Твоей ложью обезвожено сердце.

Но Эля не поехала с нами: сначала ей нужно было продать дом. Всем в ту пору было нужно продать дом. Но, в отличие от Инги Петровны, у Эли уже был покупатель. Говорила, задержка только в его документах. Клялась, что завяжет с выпивкой. Мы уехали втроем: я, Макс и Магда. Я обещал ждать. И ждал.

Первое время сравнивал их. Глядя на тщательный салонный маникюр Магды, вспоминал залатанные ноготки Эли. Когда лак немного облуплялся, она подкрашивала кончики ногтей и возле кутикулы, называя это заплатками.

А чего все ногти перекрашивать? Это же надо снять, подравнять, потом красить, ждать. А где у меня время?

Магду латающей ногти представить было невозможно.

Впервые в жизни она надела кухонный фартук, переданный ей когда-то матерью. Вышивка ручной работы, мудреные крученые бретельки, бежевое накрахмаленное полотно. Лина бы постеснялась вытирать о него руки, испачканные мукой. Магда приняла его как ежевечернюю робу. Она где-то откапывала все новые рецепты салатов из имбиря, мексиканских рыб, яблок, запеченных в красной фасоли по-корейски…

От всего этого мы все втроем, особенно Макс, непривычные к таким изыскам, бывало, мучились животами. И я даже смел критиковать ее.

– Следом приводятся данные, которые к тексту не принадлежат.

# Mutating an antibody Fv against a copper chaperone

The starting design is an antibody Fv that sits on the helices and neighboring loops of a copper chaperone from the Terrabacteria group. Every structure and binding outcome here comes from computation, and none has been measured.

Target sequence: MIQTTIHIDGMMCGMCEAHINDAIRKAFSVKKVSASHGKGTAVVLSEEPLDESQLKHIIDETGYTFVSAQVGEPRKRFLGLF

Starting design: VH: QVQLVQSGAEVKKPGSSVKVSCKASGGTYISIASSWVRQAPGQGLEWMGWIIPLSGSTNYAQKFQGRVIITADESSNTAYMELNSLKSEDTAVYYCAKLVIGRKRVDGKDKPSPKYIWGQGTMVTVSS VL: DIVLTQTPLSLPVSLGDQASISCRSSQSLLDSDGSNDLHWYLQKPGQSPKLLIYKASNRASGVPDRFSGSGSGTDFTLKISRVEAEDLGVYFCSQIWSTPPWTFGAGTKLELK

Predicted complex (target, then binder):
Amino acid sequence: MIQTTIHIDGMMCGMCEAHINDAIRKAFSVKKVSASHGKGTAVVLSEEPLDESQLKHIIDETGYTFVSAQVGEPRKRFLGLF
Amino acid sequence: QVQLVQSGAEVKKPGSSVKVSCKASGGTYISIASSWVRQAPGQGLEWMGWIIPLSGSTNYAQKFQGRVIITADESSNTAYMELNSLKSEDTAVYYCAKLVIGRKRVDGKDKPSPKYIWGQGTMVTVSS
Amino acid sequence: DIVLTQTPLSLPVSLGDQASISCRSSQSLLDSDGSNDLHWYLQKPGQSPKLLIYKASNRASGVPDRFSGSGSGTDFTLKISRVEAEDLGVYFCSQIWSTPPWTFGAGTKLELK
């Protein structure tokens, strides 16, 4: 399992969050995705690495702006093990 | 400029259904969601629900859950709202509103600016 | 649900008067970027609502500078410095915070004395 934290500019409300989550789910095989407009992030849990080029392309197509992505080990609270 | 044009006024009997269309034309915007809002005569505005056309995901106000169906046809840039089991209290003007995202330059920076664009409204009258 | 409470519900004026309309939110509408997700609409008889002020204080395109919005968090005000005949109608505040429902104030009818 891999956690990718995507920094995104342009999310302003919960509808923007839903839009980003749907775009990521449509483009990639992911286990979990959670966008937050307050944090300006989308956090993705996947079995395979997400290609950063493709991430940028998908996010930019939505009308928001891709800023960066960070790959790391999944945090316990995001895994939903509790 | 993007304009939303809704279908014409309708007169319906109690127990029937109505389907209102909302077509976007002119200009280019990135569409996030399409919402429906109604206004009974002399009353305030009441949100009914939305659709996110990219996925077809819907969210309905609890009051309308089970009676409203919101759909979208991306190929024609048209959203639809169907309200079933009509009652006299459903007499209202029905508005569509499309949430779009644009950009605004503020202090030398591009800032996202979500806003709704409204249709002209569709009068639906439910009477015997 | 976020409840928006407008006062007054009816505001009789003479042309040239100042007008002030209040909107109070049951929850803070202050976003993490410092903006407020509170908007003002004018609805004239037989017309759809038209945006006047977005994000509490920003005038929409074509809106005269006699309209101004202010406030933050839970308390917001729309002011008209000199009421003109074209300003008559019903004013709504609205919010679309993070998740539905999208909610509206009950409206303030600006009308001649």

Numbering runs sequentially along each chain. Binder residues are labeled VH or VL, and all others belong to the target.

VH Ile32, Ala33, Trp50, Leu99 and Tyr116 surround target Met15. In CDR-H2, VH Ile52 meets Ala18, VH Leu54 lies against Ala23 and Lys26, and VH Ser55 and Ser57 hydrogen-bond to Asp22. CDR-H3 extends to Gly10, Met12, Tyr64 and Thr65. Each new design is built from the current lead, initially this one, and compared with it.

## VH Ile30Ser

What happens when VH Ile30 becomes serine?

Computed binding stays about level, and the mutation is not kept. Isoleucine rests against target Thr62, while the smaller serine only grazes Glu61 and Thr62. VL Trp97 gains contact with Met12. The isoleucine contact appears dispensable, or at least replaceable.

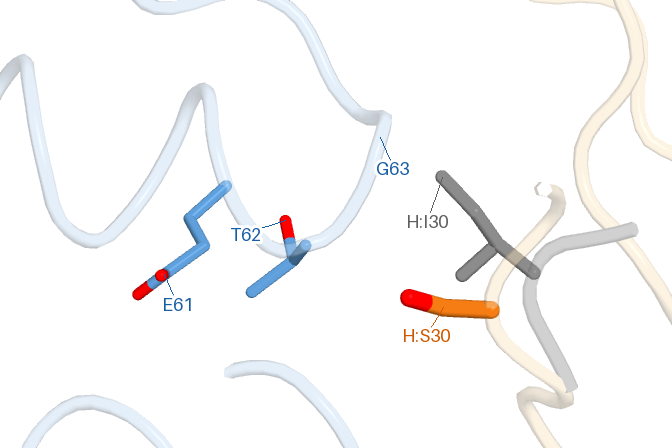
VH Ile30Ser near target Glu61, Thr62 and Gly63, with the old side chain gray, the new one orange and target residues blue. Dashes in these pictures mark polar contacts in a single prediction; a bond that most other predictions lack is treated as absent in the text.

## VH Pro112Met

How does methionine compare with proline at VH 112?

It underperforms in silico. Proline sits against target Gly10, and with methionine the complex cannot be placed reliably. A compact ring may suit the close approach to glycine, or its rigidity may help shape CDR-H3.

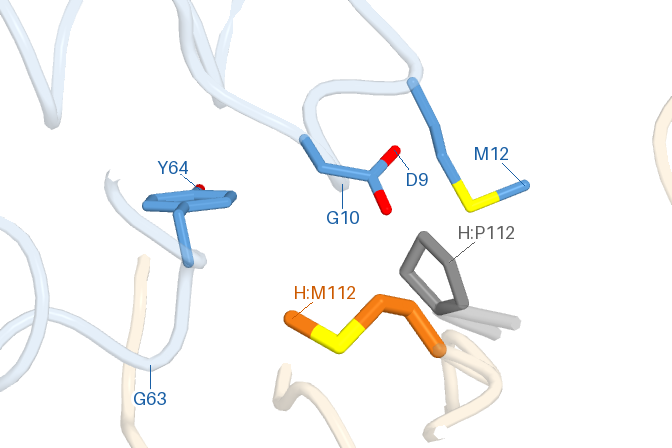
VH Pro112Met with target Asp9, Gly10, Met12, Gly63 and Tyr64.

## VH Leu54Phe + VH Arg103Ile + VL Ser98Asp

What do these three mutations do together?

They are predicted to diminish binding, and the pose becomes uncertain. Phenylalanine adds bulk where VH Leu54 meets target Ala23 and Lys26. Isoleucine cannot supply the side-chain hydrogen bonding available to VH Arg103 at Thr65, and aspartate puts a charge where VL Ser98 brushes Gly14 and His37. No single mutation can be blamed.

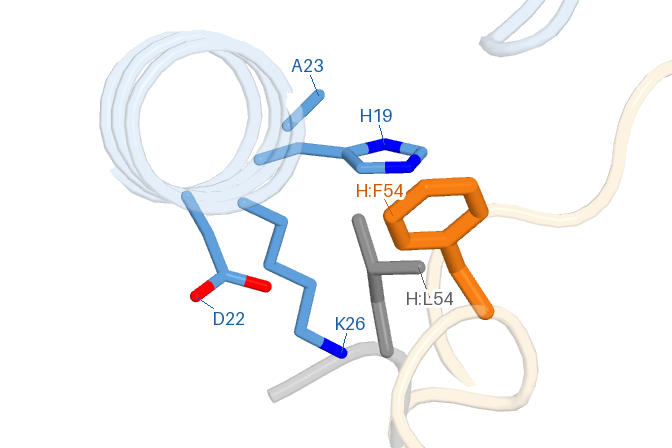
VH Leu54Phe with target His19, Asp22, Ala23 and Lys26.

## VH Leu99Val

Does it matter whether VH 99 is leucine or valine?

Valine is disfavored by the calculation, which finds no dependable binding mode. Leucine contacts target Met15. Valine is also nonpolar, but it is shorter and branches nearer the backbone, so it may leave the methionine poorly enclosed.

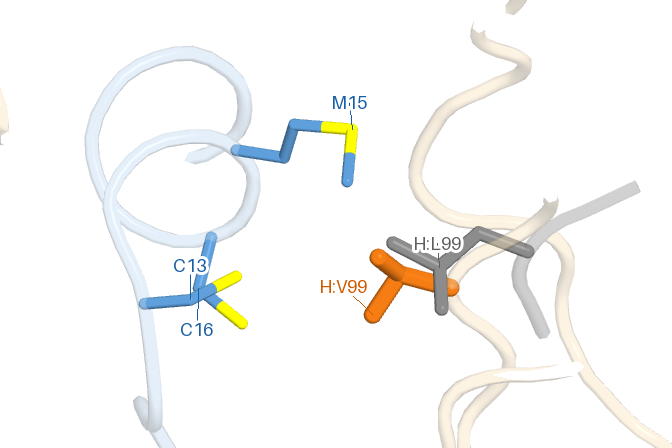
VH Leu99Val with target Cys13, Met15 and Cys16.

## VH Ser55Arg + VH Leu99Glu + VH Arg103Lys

Тогда Магда вытаскивала «бабушкины рецепты» пареного, тушеного, печеного. Прибегая из садика с Магдой, Макс первым делом кричал: «А что кушать?!» и с нескрываемым восхищением взбирался на стул перед каким-нибудь форшмаком или кулебякой.

На удивление быстро сошлась она и с хозяйкой. У той что-то в очередной раз замкнуло в голове, и она решила, что Магда – моя жена, а Макс – наш общий ребенок. Оставаясь одни, мы вдоволь потешались над ее пьяным бредом и даже не думали ее переубеждать.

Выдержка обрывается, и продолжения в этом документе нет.